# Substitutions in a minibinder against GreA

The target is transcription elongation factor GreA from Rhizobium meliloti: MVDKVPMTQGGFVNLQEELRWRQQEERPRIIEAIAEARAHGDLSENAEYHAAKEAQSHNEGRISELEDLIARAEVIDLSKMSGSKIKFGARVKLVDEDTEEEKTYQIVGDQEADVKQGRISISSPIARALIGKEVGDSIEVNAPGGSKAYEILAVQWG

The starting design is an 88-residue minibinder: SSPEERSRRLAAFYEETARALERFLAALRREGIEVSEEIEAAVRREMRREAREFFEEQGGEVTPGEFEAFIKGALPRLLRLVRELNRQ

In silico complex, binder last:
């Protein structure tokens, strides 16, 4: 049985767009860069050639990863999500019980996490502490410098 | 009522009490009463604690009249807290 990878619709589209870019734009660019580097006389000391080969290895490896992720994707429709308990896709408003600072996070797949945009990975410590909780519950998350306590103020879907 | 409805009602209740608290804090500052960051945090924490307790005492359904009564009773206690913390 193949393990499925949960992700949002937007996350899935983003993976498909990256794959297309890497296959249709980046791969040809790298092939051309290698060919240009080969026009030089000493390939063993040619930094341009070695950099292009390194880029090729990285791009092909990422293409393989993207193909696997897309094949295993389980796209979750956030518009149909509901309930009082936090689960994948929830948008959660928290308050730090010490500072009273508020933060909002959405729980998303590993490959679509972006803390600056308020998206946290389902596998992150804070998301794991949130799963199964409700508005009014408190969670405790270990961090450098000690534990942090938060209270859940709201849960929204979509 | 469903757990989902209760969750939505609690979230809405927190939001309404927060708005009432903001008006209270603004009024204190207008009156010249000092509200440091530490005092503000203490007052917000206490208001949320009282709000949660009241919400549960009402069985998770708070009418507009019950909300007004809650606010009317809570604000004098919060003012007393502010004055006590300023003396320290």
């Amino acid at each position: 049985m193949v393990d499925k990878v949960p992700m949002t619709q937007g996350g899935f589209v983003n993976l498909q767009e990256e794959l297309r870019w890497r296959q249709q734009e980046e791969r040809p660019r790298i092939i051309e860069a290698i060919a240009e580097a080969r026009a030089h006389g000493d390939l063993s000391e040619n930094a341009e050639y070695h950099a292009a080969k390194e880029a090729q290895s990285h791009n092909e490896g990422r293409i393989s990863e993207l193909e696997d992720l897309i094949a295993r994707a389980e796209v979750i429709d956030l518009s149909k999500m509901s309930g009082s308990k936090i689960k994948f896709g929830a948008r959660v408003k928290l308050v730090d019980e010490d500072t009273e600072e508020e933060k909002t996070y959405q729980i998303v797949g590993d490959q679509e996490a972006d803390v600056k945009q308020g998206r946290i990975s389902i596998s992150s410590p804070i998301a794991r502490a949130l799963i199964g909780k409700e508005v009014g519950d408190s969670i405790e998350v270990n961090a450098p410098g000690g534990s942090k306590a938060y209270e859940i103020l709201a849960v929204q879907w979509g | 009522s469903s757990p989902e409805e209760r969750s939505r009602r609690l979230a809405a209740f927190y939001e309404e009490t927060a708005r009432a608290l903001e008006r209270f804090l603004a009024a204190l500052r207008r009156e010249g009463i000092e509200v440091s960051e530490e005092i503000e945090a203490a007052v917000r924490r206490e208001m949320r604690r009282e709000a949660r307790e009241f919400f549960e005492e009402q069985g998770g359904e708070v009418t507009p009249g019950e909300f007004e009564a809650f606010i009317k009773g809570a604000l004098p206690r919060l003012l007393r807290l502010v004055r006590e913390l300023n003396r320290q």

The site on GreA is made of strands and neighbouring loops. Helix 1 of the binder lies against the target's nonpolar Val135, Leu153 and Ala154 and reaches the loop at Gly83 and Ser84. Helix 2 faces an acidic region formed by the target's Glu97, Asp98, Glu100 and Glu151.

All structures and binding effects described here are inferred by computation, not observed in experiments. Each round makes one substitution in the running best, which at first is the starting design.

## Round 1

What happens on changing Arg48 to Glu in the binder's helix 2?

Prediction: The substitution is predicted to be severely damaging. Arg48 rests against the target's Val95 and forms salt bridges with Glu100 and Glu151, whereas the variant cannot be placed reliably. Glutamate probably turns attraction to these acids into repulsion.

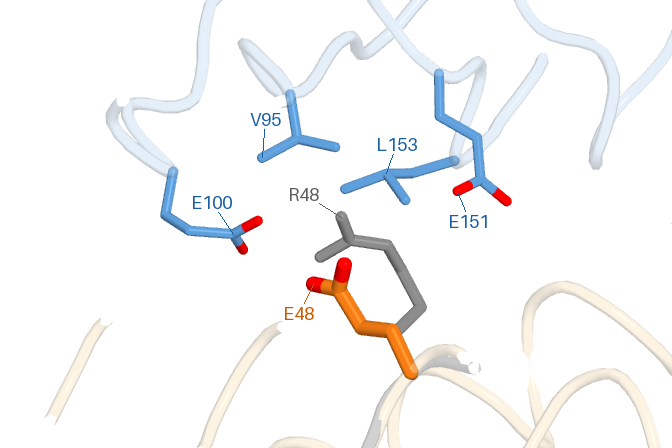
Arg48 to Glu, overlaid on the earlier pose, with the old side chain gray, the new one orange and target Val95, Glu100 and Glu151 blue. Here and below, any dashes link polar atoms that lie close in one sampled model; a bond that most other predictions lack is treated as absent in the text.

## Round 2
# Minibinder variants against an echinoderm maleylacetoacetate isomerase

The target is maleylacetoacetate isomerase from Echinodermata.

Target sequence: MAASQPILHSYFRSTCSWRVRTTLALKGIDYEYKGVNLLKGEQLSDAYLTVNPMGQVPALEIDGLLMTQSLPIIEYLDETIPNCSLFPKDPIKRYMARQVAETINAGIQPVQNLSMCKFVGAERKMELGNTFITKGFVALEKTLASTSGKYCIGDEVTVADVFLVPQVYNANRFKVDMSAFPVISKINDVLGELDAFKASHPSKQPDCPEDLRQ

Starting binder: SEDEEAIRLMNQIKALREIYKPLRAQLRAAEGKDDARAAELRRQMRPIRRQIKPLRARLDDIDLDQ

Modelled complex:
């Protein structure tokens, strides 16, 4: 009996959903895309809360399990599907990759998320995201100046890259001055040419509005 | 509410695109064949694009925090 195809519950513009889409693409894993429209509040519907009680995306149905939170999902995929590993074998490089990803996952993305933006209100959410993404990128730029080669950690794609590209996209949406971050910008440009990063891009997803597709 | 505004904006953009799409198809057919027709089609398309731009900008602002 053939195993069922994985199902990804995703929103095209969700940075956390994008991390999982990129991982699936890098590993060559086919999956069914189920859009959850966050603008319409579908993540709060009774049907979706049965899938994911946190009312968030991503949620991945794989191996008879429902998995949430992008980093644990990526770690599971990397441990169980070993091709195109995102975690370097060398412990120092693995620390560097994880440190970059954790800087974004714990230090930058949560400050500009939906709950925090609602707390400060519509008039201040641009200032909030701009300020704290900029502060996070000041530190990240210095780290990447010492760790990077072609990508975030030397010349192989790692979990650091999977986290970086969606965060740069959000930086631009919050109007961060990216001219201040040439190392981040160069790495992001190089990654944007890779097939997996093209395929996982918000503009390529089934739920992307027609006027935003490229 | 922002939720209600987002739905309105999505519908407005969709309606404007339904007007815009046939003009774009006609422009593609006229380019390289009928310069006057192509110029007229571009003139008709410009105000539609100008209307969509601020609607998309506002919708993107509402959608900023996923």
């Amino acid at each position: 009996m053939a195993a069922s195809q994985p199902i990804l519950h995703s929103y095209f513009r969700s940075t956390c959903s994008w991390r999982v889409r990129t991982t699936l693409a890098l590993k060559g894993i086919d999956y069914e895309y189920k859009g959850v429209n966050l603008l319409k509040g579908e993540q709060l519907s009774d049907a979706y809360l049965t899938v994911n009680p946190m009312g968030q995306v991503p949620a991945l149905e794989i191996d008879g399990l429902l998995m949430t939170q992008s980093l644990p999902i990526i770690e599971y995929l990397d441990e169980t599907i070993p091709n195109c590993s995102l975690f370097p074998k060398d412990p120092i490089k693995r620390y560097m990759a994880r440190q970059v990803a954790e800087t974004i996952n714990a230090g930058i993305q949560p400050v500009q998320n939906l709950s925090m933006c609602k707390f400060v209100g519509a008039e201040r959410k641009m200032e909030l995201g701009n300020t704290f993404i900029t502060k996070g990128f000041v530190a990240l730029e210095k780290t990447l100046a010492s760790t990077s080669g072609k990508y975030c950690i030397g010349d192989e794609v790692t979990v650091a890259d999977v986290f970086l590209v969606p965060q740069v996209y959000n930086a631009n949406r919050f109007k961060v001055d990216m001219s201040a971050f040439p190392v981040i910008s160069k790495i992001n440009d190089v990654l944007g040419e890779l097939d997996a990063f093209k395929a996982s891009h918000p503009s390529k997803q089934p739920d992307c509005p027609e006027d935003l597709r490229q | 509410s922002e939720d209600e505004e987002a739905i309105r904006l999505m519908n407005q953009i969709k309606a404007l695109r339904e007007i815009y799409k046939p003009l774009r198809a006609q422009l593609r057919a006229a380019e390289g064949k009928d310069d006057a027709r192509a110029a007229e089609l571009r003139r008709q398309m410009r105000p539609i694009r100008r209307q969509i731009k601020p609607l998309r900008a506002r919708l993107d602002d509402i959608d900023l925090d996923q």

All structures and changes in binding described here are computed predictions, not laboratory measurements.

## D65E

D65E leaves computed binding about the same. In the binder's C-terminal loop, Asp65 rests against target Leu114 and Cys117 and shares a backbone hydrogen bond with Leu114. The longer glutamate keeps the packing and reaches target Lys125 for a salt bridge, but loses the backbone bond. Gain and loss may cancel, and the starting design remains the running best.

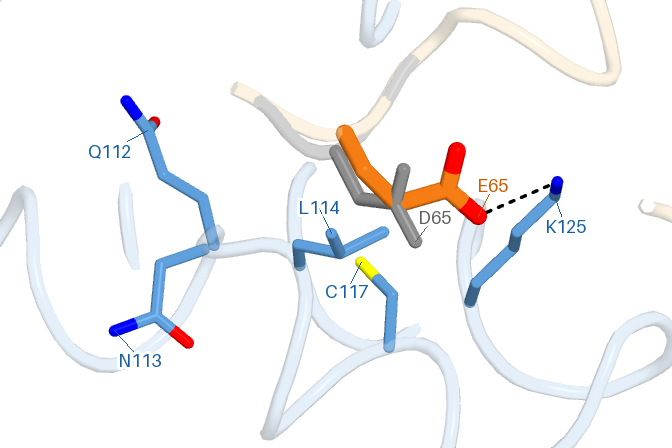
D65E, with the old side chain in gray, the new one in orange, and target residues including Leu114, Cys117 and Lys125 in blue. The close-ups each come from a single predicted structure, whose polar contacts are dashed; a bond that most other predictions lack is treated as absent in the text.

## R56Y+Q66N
================
Exercise details:
Search the data for the word "that" and copy each line where it appears.

Reply to the exercise:
Arg48 to Glu, overlaid on the earlier pose, with the old side chain gray, the new one orange and target Val95, Glu100 and Glu151 blue. Here and below, any dashes link polar atoms that lie close in one sampled model; a bond that most other predictions lack is treated as absent in the text.
D65E, with the old side chain in gray, the new one in orange, and target residues including Leu114, Cys117 and Lys125 in blue. The close-ups each come from a single predicted structure, whose polar contacts are dashed; a bond that most other predictions lack is treated as absent in the text.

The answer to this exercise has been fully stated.